Exercise details
Beginning at the line that contains "## Trial 3: N21→S", reproduce the entries below exactly, ending with the line that contains "## Trial 5: S25→A/K36→N". Omit each picture.
===== Data to process =====
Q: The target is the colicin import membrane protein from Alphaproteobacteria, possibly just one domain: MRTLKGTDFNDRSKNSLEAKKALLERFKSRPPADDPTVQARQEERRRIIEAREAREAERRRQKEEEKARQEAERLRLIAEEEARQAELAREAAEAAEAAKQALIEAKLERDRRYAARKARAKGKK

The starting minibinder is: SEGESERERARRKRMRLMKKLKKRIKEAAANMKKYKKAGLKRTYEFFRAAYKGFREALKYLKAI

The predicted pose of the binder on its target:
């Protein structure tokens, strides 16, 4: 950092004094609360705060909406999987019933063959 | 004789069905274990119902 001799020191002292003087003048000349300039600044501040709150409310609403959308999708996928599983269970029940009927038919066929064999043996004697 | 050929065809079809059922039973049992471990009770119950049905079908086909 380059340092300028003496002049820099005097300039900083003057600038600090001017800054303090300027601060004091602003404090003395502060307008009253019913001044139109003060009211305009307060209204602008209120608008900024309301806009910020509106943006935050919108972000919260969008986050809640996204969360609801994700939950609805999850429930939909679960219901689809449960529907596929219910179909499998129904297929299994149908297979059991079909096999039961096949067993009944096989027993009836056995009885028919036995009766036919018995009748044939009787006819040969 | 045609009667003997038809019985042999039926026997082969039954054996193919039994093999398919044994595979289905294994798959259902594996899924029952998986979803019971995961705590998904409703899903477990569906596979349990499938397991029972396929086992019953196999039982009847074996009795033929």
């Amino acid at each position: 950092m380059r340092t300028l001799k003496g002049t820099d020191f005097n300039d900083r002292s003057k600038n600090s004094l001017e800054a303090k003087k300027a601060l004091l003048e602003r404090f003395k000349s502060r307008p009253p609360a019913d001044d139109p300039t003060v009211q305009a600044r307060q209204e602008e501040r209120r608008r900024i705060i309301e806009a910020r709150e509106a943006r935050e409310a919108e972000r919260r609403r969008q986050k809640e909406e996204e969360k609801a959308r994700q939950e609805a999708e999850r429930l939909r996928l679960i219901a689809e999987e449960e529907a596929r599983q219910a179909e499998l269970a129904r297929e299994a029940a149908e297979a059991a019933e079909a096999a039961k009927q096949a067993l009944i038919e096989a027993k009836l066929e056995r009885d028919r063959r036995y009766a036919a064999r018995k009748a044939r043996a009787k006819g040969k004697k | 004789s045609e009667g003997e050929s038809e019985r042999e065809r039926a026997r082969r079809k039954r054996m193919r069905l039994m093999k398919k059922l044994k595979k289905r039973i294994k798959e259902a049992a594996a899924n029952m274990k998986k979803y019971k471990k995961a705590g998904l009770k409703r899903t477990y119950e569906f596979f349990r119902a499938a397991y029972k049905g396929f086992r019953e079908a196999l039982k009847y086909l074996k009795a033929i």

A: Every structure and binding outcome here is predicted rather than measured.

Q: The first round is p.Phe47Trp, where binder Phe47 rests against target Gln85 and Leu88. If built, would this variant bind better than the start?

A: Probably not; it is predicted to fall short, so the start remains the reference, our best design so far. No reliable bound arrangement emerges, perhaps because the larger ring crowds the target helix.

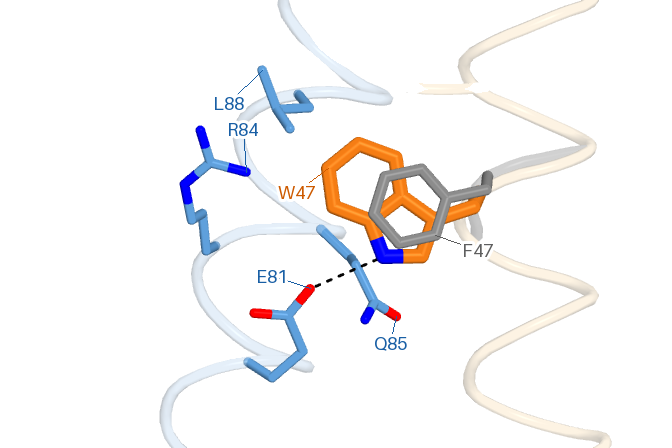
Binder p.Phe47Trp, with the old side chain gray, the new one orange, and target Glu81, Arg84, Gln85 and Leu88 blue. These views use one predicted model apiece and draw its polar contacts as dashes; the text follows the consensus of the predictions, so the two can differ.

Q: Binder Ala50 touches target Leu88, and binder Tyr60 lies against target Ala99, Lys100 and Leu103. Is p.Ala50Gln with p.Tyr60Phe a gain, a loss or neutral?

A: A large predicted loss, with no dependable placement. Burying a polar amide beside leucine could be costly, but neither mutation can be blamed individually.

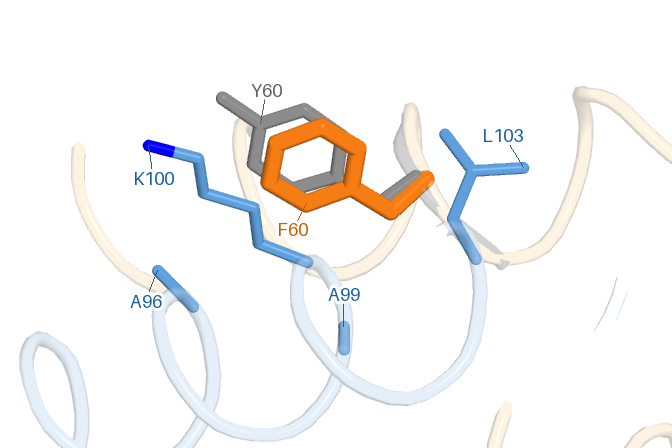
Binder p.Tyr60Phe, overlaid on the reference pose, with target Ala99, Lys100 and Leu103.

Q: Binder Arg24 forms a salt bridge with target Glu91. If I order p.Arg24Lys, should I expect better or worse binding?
=====
===== Data to process =====
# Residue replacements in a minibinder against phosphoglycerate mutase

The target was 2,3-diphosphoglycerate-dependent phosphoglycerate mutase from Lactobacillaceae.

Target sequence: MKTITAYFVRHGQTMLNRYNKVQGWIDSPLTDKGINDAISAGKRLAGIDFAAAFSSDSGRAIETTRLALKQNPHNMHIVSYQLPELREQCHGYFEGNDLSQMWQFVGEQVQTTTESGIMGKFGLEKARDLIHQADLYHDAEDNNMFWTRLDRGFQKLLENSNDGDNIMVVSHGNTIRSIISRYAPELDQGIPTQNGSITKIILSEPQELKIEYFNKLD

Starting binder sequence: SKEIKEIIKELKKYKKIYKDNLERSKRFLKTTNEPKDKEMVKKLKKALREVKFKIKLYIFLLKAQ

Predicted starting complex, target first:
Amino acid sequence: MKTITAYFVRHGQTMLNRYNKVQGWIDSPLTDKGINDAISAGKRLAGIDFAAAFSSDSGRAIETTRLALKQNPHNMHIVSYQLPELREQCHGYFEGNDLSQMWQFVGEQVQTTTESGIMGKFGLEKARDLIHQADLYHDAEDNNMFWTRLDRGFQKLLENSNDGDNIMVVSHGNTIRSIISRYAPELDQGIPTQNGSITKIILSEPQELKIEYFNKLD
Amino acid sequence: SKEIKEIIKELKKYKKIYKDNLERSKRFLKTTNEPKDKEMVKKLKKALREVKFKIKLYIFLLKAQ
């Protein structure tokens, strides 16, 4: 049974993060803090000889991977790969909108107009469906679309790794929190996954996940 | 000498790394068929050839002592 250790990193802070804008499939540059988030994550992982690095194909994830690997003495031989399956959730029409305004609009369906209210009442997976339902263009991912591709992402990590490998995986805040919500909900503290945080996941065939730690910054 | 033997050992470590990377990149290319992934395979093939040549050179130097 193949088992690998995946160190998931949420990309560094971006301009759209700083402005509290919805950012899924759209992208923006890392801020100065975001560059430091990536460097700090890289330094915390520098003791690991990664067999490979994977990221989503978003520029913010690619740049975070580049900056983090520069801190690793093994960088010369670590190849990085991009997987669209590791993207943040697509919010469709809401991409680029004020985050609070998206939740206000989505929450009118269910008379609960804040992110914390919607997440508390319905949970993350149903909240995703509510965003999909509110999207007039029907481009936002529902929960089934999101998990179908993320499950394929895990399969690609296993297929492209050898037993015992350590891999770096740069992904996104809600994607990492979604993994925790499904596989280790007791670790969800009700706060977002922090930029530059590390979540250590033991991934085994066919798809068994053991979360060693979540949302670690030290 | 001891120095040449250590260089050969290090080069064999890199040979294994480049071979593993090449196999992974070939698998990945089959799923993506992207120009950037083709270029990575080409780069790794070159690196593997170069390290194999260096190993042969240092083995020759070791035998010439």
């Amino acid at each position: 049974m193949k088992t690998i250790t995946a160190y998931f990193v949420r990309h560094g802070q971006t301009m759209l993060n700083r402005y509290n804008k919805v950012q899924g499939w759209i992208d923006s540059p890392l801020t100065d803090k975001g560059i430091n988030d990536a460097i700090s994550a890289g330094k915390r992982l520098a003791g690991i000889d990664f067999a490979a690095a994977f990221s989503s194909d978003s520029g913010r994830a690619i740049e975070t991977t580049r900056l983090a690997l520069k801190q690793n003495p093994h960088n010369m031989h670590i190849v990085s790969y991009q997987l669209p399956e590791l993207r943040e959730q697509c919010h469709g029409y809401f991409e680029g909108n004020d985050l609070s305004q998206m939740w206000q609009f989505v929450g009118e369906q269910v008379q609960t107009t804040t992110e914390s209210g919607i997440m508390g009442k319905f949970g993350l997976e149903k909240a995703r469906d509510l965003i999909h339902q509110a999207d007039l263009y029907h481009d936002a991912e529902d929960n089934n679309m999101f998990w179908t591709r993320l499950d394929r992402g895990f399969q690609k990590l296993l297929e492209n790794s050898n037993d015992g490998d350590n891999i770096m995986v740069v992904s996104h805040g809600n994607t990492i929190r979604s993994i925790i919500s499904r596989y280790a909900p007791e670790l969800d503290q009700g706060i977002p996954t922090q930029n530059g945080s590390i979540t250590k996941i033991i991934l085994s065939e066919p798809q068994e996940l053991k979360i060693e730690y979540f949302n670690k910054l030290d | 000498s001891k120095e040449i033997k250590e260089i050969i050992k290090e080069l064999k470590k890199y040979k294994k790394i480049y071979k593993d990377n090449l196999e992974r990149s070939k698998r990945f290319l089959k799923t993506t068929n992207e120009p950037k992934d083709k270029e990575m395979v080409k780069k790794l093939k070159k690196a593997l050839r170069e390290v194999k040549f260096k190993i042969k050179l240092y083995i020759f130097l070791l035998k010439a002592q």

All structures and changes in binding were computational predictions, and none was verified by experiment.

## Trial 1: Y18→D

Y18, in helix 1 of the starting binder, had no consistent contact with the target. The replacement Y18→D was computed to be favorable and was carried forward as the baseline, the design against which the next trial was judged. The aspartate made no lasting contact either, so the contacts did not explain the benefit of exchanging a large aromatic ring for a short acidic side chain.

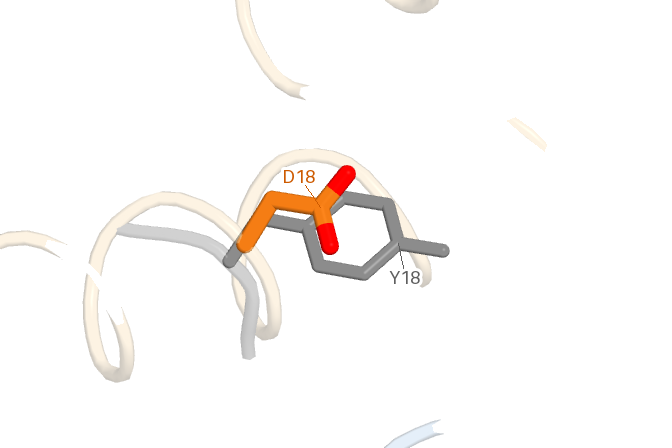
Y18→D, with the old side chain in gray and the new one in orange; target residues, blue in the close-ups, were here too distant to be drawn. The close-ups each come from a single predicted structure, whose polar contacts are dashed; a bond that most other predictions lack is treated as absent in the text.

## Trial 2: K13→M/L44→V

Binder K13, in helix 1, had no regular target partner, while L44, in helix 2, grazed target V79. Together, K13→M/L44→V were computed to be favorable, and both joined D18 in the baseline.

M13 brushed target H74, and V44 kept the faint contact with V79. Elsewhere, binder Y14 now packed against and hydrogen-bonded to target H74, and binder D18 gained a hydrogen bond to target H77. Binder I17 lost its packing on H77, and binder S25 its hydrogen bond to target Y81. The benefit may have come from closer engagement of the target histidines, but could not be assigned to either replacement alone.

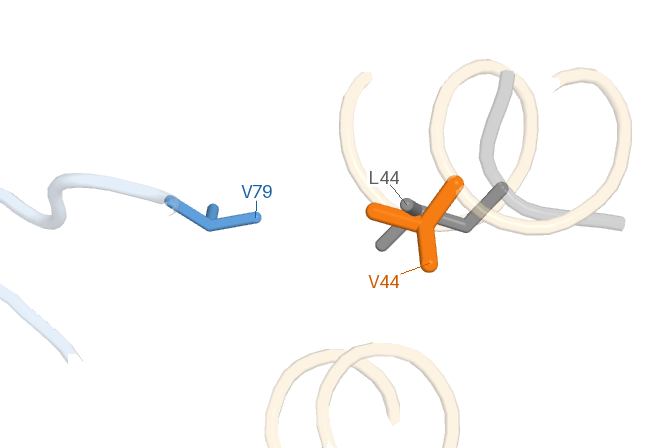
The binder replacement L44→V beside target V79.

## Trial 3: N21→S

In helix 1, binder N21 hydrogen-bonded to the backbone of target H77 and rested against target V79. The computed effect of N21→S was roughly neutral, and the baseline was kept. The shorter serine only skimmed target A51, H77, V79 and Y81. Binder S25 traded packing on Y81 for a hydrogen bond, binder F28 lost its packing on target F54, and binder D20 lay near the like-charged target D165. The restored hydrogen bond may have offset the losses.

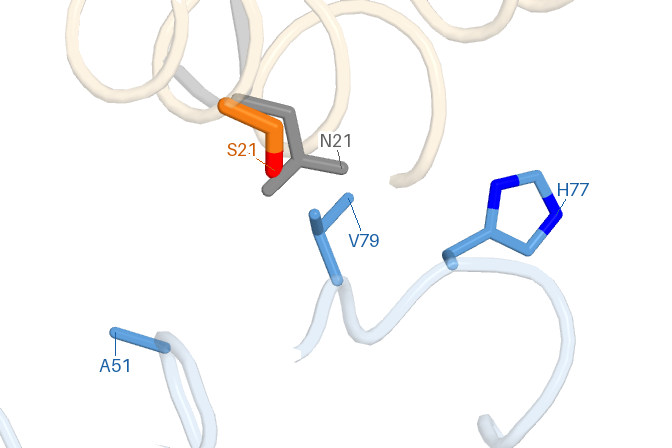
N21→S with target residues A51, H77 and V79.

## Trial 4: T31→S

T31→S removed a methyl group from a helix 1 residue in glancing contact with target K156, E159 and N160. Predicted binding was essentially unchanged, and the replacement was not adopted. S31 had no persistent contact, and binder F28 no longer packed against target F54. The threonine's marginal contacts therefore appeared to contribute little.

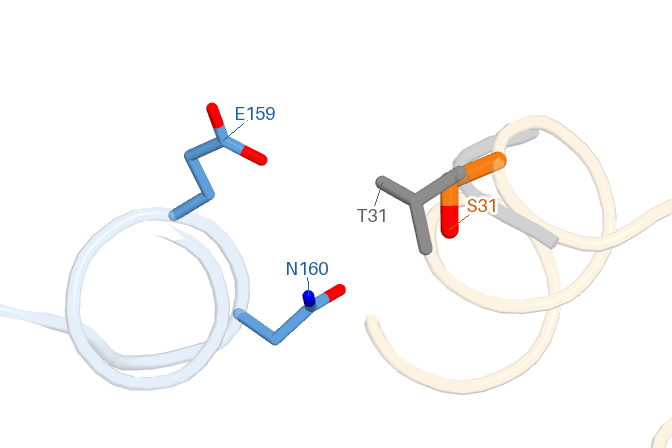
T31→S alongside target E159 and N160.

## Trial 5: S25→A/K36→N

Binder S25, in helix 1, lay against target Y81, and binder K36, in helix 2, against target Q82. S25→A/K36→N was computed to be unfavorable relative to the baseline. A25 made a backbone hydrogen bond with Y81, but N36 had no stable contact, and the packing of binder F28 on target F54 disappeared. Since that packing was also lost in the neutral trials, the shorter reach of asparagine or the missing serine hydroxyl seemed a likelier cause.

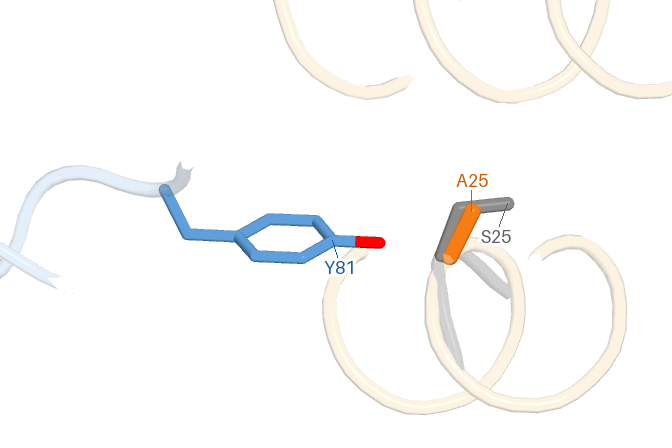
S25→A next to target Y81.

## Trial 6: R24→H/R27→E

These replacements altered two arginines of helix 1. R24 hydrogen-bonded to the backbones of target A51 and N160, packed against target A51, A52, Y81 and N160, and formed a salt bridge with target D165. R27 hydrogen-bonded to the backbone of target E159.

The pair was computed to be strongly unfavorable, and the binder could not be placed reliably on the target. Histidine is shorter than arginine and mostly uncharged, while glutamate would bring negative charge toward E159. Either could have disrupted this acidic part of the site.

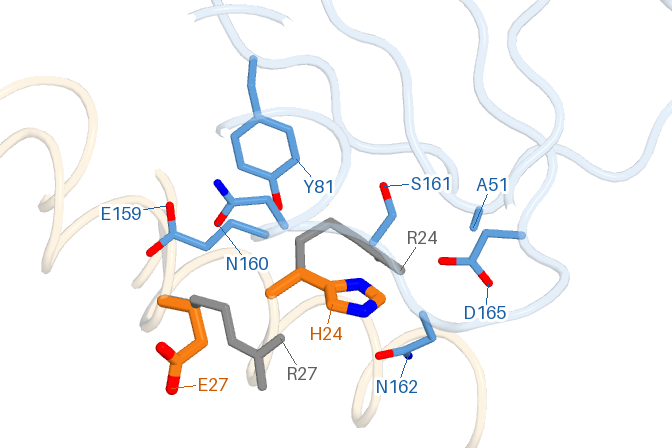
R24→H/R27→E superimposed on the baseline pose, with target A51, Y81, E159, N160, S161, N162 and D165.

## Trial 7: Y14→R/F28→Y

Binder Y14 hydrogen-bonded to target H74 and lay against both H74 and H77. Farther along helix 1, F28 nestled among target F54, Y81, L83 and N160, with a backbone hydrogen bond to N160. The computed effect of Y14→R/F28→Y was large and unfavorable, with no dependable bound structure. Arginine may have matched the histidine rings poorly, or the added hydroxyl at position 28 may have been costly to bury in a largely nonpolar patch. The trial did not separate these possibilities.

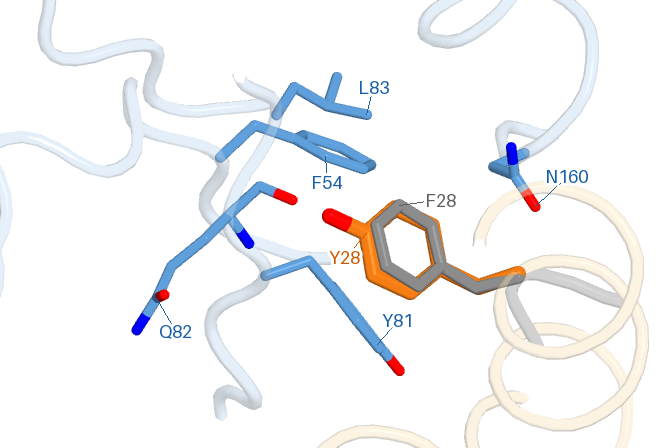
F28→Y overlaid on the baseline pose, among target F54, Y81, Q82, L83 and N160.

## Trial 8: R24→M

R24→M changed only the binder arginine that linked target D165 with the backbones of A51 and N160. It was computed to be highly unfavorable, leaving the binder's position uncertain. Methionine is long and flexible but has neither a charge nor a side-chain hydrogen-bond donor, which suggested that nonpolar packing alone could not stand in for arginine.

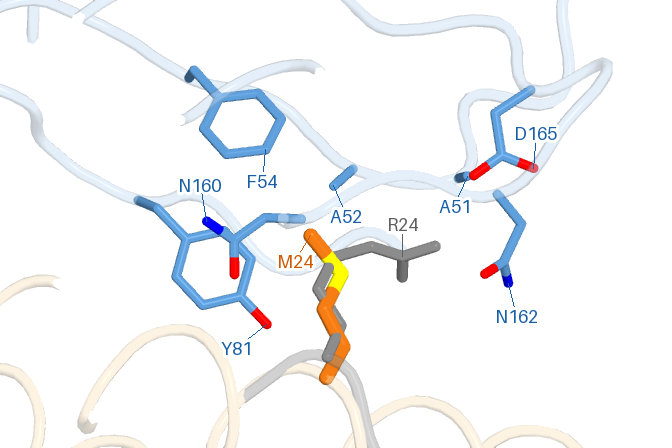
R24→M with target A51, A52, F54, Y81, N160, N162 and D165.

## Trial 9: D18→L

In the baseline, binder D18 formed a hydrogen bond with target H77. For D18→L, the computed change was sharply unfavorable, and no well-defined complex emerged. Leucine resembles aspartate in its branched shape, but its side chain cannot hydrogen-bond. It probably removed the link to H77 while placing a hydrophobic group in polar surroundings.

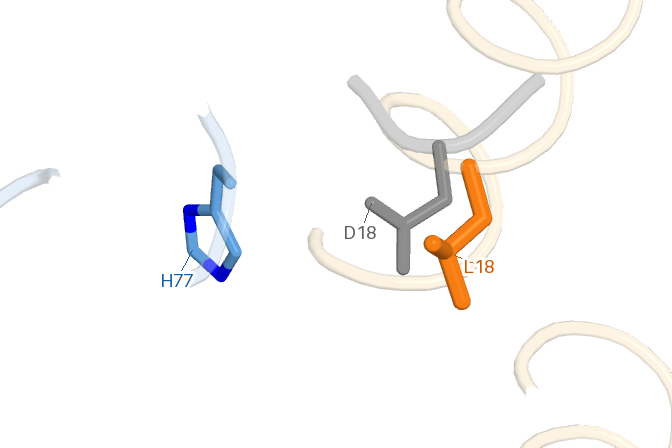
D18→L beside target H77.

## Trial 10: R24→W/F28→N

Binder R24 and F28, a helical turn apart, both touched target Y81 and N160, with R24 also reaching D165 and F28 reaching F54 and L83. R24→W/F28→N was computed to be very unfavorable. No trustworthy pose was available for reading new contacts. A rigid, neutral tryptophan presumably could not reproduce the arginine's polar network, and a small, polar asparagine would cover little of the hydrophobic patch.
=====
===== Data to process =====
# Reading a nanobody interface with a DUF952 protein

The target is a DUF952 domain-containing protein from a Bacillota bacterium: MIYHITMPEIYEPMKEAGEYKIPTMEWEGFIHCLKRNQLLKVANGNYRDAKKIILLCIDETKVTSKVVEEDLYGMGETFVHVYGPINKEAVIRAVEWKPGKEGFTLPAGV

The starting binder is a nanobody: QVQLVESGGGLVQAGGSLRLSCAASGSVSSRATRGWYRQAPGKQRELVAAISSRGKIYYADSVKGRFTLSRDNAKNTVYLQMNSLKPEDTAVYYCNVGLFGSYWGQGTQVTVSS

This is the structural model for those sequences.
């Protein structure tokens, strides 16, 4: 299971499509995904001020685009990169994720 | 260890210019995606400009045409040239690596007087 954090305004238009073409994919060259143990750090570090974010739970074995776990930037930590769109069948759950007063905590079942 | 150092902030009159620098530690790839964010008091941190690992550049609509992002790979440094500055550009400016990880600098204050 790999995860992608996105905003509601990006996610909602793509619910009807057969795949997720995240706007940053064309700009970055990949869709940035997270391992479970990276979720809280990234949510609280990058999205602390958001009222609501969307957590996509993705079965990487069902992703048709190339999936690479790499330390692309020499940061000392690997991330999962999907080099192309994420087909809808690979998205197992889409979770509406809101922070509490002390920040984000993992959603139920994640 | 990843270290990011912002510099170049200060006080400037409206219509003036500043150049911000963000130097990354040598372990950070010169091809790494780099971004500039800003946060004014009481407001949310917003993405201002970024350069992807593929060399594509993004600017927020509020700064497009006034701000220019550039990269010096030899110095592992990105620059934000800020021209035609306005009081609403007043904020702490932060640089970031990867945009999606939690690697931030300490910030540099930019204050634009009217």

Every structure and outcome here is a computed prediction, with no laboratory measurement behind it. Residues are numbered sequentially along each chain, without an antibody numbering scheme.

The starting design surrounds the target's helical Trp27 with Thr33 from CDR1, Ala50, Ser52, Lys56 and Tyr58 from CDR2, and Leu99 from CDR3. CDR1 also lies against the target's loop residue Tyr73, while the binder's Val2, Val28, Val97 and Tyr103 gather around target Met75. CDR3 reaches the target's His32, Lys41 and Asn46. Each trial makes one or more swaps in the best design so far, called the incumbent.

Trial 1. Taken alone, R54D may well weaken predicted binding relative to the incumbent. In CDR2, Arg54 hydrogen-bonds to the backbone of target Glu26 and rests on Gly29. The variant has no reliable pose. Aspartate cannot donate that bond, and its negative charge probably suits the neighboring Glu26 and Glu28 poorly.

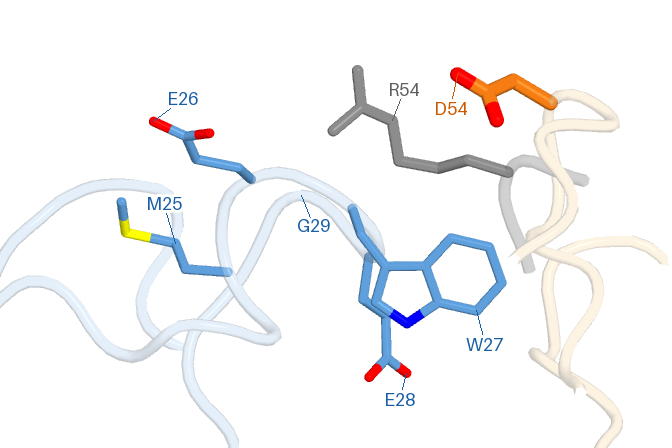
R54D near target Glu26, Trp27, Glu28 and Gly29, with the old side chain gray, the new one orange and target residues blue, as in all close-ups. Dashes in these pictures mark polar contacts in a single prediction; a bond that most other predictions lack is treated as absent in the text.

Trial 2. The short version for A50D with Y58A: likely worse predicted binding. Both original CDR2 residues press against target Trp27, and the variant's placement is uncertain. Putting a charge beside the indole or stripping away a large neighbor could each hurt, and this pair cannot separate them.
=====
Response area
## Trial 3: N21→S

In helix 1, binder N21 hydrogen-bonded to the backbone of target H77 and rested against target V79. The computed effect of N21→S was roughly neutral, and the baseline was kept. The shorter serine only skimmed target A51, H77, V79 and Y81. Binder S25 traded packing on Y81 for a hydrogen bond, binder F28 lost its packing on target F54, and binder D20 lay near the like-charged target D165. The restored hydrogen bond may have offset the losses.

N21→S with target residues A51, H77 and V79.

## Trial 4: T31→S

T31→S removed a methyl group from a helix 1 residue in glancing contact with target K156, E159 and N160. Predicted binding was essentially unchanged, and the replacement was not adopted. S31 had no persistent contact, and binder F28 no longer packed against target F54. The threonine's marginal contacts therefore appeared to contribute little.

T31→S alongside target E159 and N160.

## Trial 5: S25→A/K36→N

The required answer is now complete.